= 1912 Allan Cup =

Canadian senior ice hockey championship

The Allan Cup trophy

The 1912 Allan Cup was the Canadian senior ice hockey championship for the 1911–12 season. The final challenge was hosted by the Winnipeg Victorias and Winnipeg, Manitoba. The 1912 playoff marked the 5th time the Allan Cup had a champion.

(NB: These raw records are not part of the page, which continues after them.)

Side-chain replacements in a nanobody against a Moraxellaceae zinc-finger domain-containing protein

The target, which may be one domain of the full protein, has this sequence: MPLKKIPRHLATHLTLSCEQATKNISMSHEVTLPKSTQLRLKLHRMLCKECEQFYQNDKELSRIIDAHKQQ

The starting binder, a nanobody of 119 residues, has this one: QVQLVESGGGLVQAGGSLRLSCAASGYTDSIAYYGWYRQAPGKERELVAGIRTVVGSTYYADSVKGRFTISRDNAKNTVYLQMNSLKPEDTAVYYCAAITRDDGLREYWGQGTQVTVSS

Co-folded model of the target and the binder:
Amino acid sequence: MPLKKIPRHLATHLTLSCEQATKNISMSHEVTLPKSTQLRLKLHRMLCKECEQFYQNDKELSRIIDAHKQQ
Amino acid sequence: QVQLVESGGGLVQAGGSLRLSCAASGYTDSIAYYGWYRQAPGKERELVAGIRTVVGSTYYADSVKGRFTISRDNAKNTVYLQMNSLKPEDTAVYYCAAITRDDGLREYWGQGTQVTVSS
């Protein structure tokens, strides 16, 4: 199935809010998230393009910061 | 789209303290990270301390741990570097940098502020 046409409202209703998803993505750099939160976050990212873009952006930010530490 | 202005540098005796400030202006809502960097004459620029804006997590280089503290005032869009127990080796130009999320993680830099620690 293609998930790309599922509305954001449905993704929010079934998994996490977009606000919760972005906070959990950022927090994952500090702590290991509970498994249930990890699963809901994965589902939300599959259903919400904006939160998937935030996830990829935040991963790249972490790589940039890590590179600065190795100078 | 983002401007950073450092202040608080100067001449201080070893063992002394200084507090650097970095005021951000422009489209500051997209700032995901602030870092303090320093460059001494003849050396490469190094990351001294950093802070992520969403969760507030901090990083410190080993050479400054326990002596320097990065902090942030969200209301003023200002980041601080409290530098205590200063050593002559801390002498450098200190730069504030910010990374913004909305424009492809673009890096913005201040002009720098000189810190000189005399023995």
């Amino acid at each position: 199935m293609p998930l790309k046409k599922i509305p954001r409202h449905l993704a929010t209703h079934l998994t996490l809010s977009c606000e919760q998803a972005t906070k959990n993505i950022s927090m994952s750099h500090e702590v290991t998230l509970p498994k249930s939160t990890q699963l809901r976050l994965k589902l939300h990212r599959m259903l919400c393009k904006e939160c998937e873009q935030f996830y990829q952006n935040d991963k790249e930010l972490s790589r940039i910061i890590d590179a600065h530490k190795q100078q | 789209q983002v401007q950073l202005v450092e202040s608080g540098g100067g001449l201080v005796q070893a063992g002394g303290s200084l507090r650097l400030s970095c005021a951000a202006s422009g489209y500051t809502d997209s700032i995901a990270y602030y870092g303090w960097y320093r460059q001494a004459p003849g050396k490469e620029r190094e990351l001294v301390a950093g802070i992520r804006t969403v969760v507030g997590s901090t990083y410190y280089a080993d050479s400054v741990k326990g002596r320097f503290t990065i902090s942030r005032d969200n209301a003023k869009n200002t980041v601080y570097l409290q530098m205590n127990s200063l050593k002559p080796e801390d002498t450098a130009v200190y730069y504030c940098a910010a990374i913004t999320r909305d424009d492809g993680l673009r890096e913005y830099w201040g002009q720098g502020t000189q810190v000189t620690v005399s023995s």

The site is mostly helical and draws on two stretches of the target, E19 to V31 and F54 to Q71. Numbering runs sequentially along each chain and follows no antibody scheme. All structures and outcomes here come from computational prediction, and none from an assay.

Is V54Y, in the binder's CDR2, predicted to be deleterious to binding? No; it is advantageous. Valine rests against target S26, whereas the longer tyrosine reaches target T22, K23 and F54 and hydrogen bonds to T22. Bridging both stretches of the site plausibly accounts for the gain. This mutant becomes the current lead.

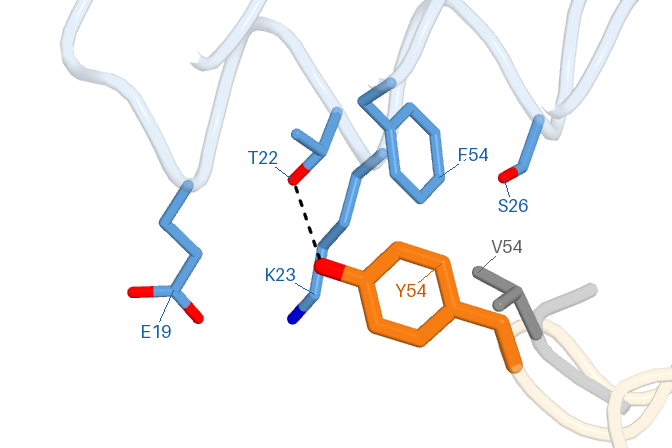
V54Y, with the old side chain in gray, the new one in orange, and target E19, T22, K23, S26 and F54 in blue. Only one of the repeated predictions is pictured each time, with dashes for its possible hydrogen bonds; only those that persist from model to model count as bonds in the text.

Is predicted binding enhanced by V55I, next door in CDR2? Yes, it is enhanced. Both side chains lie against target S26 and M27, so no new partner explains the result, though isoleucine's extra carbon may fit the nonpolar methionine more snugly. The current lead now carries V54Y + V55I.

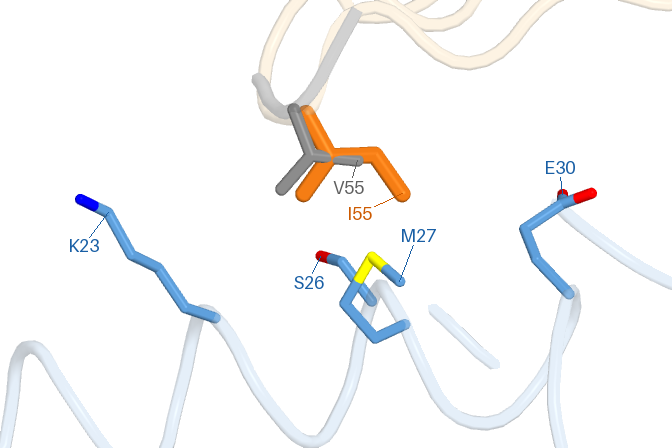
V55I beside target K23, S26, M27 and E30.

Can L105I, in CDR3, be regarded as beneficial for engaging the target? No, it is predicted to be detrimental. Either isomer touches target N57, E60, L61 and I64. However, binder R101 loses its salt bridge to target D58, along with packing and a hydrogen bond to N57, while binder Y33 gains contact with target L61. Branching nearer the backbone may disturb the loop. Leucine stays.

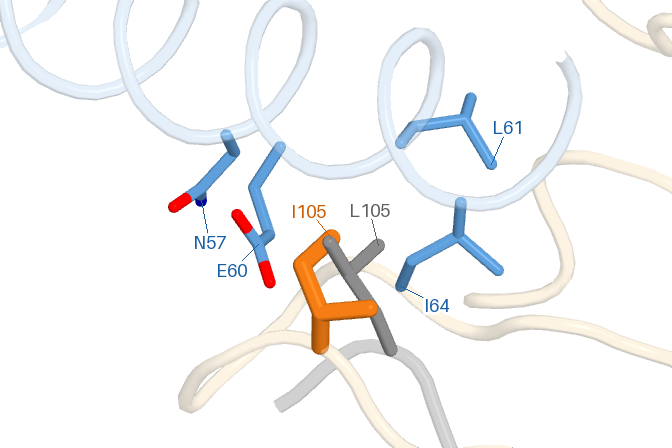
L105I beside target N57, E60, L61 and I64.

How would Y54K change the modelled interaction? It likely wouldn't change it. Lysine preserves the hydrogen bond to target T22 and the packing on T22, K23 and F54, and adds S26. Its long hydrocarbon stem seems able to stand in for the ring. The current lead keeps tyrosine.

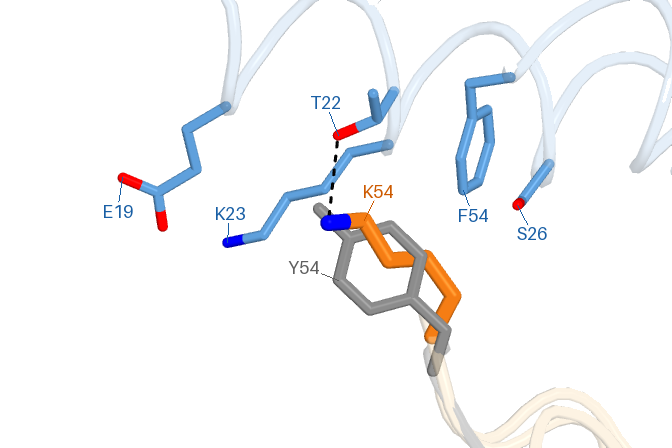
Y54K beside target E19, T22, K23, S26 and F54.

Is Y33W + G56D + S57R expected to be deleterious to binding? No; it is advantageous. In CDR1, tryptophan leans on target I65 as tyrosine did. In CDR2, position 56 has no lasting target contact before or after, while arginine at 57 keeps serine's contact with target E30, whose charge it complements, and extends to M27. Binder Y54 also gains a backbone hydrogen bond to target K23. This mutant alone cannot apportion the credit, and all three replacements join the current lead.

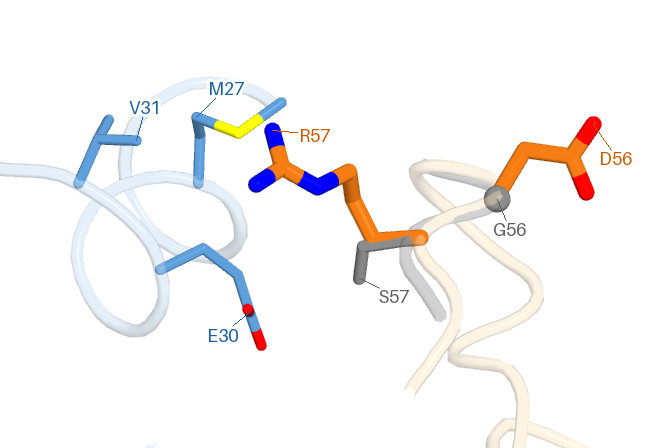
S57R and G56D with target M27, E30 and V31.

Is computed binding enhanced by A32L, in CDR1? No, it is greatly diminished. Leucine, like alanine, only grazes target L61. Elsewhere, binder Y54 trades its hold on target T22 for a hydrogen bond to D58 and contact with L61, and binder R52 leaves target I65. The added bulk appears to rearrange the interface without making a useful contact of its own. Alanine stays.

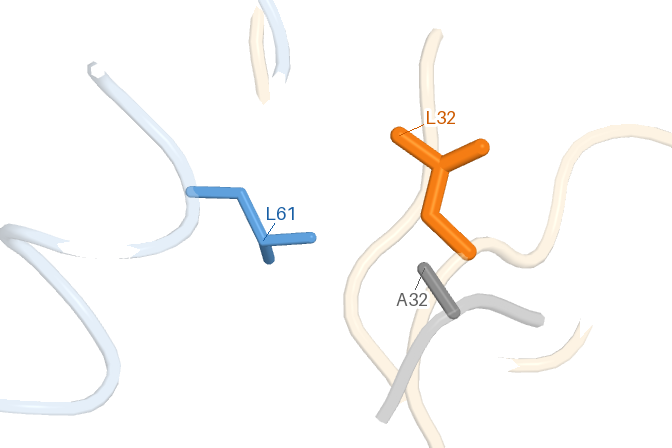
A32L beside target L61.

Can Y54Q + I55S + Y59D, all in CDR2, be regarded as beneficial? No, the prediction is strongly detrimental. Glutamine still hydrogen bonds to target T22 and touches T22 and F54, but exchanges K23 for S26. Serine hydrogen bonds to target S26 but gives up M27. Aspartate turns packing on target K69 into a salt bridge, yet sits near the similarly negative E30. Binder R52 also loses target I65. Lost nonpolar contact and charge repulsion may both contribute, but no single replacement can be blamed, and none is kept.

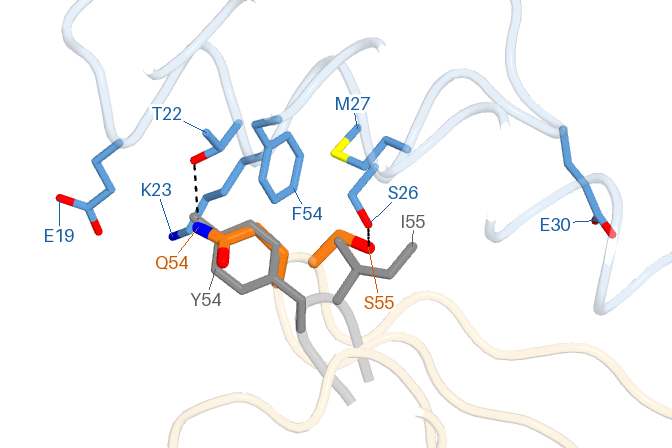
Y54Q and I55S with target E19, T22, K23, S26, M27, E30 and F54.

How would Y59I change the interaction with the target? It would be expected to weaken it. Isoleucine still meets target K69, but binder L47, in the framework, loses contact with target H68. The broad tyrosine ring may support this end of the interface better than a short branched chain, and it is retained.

Claude C. Robinson was named a trustee for the Allan Cup in Western Canada to oversee challenges for the trophy. The Ottawa New Edinburghs announced that the Ontario Hockey Association (OHA) agreed to return the Allan Cup to its trustees, and that the New Edinburghs would travel to Winnipeg to challenge for the cup. Robinson was surprised by the announcement, and had expected to arrange exhibition games between the Winnipeg Victorias and the New Edinburghs. No challenge from the New Edinburghs was approved for 1912, since the Ottawa district playoffs took too long to complete ruling out to travel to Winnipeg.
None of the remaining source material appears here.